July futures for the week skidded 5.2 cents to $2.590, and the weekly release of storage data by the Energy Information Administration (EIA) had something of a curious twist to it. The EIA reported a much bigger than expected 132 Bcf injection. Prices promptly tumbled but recovered quickly giving the futures a small loss on the day.

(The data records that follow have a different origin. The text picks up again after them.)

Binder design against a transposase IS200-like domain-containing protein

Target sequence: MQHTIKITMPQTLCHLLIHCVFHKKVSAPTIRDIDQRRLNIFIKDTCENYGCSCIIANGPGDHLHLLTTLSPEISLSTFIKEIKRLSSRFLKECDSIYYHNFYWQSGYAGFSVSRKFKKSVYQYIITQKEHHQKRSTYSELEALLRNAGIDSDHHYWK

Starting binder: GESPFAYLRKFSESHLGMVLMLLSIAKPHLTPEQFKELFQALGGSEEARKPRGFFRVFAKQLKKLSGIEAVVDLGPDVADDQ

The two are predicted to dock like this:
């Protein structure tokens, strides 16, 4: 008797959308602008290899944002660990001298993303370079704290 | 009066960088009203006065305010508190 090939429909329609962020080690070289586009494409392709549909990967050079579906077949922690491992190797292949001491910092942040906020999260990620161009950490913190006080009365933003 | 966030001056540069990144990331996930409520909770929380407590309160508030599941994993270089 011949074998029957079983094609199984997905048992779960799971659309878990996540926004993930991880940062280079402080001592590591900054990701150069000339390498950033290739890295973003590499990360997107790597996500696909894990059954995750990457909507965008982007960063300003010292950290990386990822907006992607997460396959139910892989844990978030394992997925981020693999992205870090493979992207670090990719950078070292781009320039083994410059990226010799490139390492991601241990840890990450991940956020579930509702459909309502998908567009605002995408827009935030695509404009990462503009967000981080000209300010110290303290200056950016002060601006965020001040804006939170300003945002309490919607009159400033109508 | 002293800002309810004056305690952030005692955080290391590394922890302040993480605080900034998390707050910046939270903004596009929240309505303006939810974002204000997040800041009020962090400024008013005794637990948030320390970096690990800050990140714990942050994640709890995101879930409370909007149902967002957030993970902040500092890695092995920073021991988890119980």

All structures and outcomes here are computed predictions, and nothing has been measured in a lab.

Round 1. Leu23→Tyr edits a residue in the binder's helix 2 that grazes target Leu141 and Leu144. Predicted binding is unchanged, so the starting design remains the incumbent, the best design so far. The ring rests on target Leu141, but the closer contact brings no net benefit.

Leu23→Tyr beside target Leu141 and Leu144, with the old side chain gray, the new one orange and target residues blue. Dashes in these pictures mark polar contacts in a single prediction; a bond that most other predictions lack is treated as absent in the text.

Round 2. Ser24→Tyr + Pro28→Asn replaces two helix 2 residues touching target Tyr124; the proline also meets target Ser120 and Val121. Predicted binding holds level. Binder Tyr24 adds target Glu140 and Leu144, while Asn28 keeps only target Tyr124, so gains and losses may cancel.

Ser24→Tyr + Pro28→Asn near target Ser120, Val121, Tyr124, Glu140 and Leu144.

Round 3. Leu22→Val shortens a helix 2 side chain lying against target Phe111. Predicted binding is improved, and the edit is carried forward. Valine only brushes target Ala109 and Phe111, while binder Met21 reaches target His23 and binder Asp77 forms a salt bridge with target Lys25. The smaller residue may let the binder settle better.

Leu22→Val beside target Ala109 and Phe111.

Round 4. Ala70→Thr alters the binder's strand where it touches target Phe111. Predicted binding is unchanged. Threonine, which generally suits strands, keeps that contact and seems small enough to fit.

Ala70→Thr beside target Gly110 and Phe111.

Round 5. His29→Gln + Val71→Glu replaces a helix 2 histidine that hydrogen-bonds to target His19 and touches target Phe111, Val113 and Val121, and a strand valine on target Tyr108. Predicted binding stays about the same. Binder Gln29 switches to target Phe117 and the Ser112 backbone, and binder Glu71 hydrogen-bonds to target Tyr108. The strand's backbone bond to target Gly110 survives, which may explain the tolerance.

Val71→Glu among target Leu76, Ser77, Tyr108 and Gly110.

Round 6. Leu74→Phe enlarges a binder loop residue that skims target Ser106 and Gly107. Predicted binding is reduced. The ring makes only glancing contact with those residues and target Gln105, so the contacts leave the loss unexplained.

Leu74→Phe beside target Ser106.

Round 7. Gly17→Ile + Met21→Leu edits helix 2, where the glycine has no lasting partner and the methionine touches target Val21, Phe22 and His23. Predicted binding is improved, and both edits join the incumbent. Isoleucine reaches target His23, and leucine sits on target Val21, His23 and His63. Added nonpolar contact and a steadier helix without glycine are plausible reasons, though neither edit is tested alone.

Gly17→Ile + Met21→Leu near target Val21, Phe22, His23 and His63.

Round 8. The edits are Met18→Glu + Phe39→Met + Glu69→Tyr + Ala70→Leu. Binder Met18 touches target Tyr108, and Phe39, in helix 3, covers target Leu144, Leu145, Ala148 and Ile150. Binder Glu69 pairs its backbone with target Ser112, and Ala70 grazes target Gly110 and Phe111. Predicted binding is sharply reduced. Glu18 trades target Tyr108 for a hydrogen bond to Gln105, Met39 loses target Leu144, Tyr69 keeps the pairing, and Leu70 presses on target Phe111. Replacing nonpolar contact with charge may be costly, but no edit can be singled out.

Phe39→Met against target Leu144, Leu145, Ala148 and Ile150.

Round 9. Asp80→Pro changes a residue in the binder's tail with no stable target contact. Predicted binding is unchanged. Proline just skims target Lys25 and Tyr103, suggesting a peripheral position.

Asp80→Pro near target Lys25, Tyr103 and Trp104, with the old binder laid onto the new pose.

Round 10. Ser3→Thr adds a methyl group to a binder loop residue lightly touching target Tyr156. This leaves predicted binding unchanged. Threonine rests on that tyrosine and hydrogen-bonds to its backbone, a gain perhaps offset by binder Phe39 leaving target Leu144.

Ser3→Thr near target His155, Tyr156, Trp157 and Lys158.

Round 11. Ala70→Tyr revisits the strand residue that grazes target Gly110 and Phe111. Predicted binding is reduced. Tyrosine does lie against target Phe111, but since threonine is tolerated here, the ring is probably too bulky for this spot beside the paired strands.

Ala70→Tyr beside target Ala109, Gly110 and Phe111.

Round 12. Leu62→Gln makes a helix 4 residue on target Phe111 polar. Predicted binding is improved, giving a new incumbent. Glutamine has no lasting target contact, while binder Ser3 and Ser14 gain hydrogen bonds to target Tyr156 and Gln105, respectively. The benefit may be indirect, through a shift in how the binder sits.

At the close on Thursday the July contract was down just eight tenths of a cent to $2.626 and August fell by nine-tenths of a cent to $2.654.
Traders saw the day's action in the futures market as reflective of previous sellers seeking to take advantage of an opportunity to buy back their positions and book gains. "Previous shorts in the market used the number to cover, and subsequent sellers thinking the market would fall further had to buy back their positions when they realized the impact of the number wasn't forcing prices lower as they expected," said a Florida trader.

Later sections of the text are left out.